/---

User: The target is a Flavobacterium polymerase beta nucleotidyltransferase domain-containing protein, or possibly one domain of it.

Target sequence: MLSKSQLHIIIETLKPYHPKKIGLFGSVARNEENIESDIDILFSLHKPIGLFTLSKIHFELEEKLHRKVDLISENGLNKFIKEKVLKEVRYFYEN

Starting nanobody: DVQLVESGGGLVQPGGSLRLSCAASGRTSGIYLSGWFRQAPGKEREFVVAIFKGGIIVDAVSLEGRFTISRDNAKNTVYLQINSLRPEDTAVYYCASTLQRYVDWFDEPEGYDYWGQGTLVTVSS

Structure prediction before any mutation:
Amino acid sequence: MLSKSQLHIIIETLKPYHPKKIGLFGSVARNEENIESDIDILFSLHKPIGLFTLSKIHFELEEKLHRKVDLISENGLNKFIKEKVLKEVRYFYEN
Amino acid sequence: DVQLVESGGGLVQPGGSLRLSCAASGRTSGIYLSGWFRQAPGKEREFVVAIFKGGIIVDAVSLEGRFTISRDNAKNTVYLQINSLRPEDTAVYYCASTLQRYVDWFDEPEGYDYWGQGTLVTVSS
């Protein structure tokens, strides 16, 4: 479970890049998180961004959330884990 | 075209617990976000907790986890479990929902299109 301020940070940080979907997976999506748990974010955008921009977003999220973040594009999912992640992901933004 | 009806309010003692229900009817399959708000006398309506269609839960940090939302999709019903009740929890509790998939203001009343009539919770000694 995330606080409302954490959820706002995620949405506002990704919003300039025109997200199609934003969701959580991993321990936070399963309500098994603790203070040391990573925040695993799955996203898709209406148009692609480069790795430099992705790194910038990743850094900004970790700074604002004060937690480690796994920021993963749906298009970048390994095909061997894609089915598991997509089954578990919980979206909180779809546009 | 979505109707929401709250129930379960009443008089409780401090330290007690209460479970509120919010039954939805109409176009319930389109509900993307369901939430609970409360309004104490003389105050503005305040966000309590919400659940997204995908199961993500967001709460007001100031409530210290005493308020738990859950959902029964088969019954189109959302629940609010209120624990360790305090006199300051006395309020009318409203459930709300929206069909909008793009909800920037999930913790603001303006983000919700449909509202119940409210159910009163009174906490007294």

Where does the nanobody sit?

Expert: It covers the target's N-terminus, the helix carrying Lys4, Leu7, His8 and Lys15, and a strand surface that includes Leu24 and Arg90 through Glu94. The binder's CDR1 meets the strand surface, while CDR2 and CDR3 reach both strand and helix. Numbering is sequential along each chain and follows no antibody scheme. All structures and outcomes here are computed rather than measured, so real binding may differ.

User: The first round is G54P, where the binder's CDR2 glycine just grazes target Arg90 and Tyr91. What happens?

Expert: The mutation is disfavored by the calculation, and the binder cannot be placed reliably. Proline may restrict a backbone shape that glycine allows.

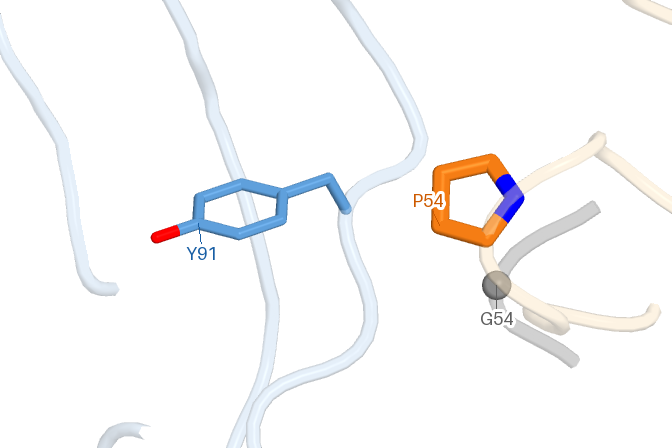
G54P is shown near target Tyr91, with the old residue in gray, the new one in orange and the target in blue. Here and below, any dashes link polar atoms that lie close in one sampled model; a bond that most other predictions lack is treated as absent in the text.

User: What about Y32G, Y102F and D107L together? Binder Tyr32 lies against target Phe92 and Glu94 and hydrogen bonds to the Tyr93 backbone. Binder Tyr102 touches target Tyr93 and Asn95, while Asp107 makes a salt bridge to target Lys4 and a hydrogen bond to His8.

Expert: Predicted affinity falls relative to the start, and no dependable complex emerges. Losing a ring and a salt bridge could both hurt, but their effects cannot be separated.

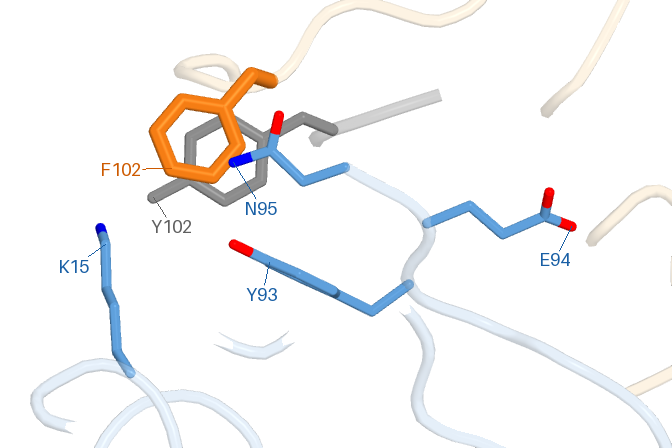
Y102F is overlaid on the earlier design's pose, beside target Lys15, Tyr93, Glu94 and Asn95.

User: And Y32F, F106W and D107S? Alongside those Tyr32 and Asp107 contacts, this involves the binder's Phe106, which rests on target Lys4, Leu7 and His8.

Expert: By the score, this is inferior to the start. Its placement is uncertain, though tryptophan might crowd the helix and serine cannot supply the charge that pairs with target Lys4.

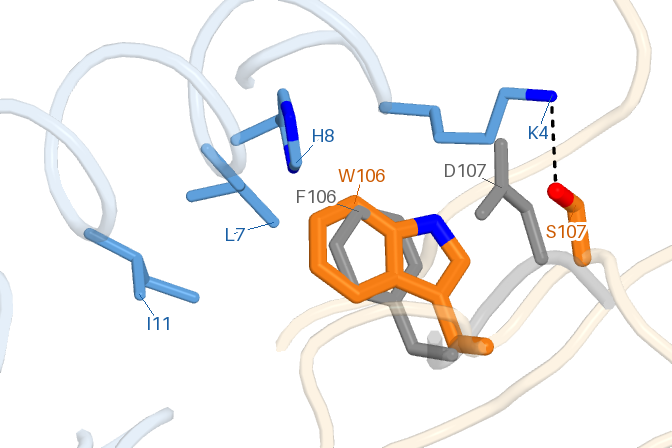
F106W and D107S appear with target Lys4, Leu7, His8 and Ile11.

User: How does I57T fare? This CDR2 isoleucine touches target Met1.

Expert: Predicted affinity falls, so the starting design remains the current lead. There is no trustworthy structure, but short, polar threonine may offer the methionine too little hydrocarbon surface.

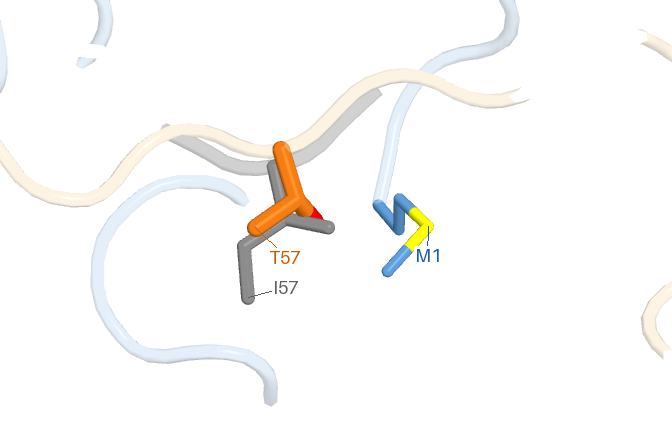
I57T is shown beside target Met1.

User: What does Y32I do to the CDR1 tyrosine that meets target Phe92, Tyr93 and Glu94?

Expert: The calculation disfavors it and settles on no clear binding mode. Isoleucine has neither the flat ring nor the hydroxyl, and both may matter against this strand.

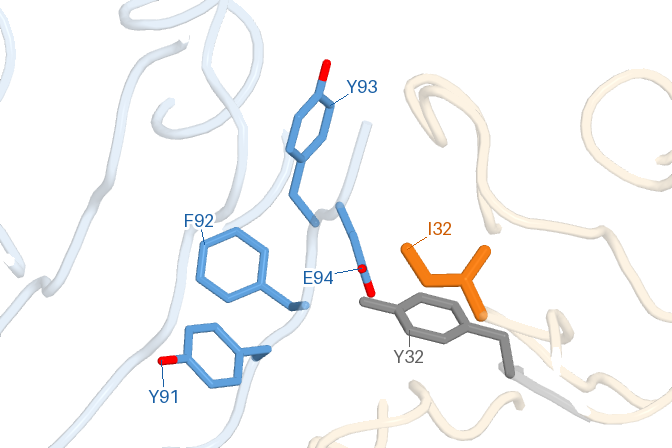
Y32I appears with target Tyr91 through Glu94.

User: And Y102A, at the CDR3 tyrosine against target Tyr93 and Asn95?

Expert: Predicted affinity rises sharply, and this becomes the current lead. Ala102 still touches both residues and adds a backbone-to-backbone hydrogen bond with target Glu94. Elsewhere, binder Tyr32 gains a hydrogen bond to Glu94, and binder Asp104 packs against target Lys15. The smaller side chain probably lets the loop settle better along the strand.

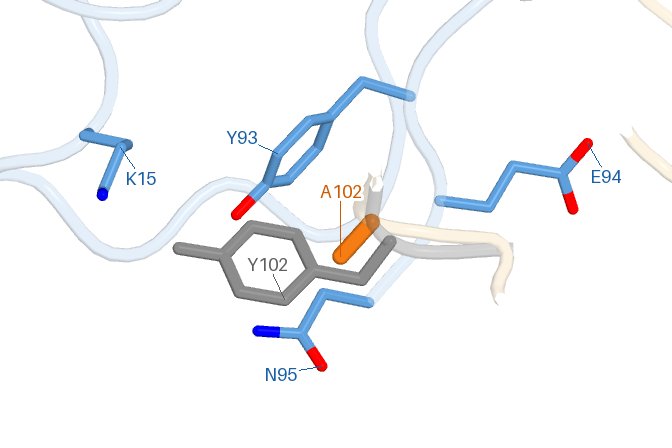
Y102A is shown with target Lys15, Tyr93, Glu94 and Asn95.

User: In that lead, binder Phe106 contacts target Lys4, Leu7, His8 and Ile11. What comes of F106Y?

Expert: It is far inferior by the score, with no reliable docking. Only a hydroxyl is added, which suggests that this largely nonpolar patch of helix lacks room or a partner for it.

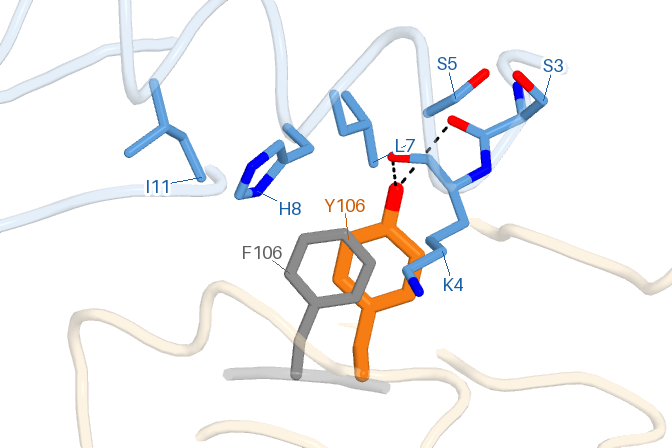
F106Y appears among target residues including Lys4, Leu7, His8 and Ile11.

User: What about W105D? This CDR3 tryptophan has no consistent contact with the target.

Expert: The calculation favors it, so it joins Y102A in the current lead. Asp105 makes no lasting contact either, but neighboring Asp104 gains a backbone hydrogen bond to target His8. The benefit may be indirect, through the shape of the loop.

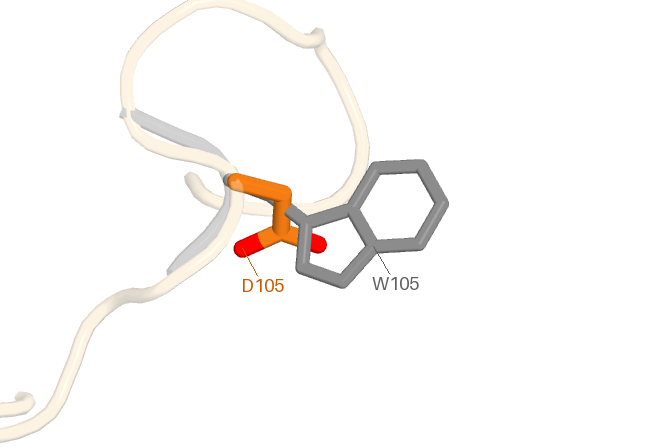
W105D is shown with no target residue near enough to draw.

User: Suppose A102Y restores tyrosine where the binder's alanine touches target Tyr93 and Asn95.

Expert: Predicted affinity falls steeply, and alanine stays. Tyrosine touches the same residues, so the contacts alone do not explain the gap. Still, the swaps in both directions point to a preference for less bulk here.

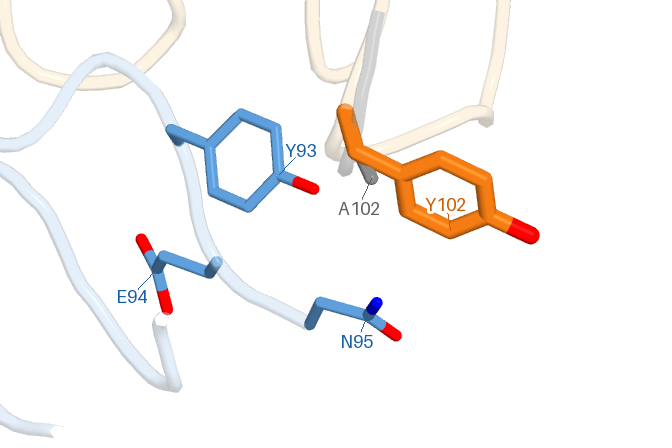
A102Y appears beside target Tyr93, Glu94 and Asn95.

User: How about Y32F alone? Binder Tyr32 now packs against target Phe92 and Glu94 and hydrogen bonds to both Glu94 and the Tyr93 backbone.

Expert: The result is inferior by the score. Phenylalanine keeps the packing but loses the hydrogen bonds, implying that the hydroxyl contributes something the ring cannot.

\---

Task directions = If a line in the records contains the string "both", copy it out.

Solution to this exercise =
Expert: It covers the target's N-terminus, the helix carrying Lys4, Leu7, His8 and Lys15, and a strand surface that includes Leu24 and Arg90 through Glu94. The binder's CDR1 meets the strand surface, while CDR2 and CDR3 reach both strand and helix. Numbering is sequential along each chain and follows no antibody scheme. All structures and outcomes here are computed rather than measured, so real binding may differ.
Expert: Predicted affinity falls relative to the start, and no dependable complex emerges. Losing a ring and a salt bridge could both hurt, but their effects cannot be separated.
Expert: The calculation disfavors it and settles on no clear binding mode. Isoleucine has neither the flat ring nor the hydroxyl, and both may matter against this strand.
Expert: Predicted affinity rises sharply, and this becomes the current lead. Ala102 still touches both residues and adds a backbone-to-backbone hydrogen bond with target Glu94. Elsewhere, binder Tyr32 gains a hydrogen bond to Glu94, and binder Asp104 packs against target Lys15. The smaller side chain probably lets the loop settle better along the strand.
Expert: Predicted affinity falls steeply, and alanine stays. Tyrosine touches the same residues, so the contacts alone do not explain the gap. Still, the swaps in both directions point to a preference for less bulk here.
User: How about Y32F alone? Binder Tyr32 now packs against target Phe92 and Glu94 and hydrogen bonds to both Glu94 and the Tyr93 backbone.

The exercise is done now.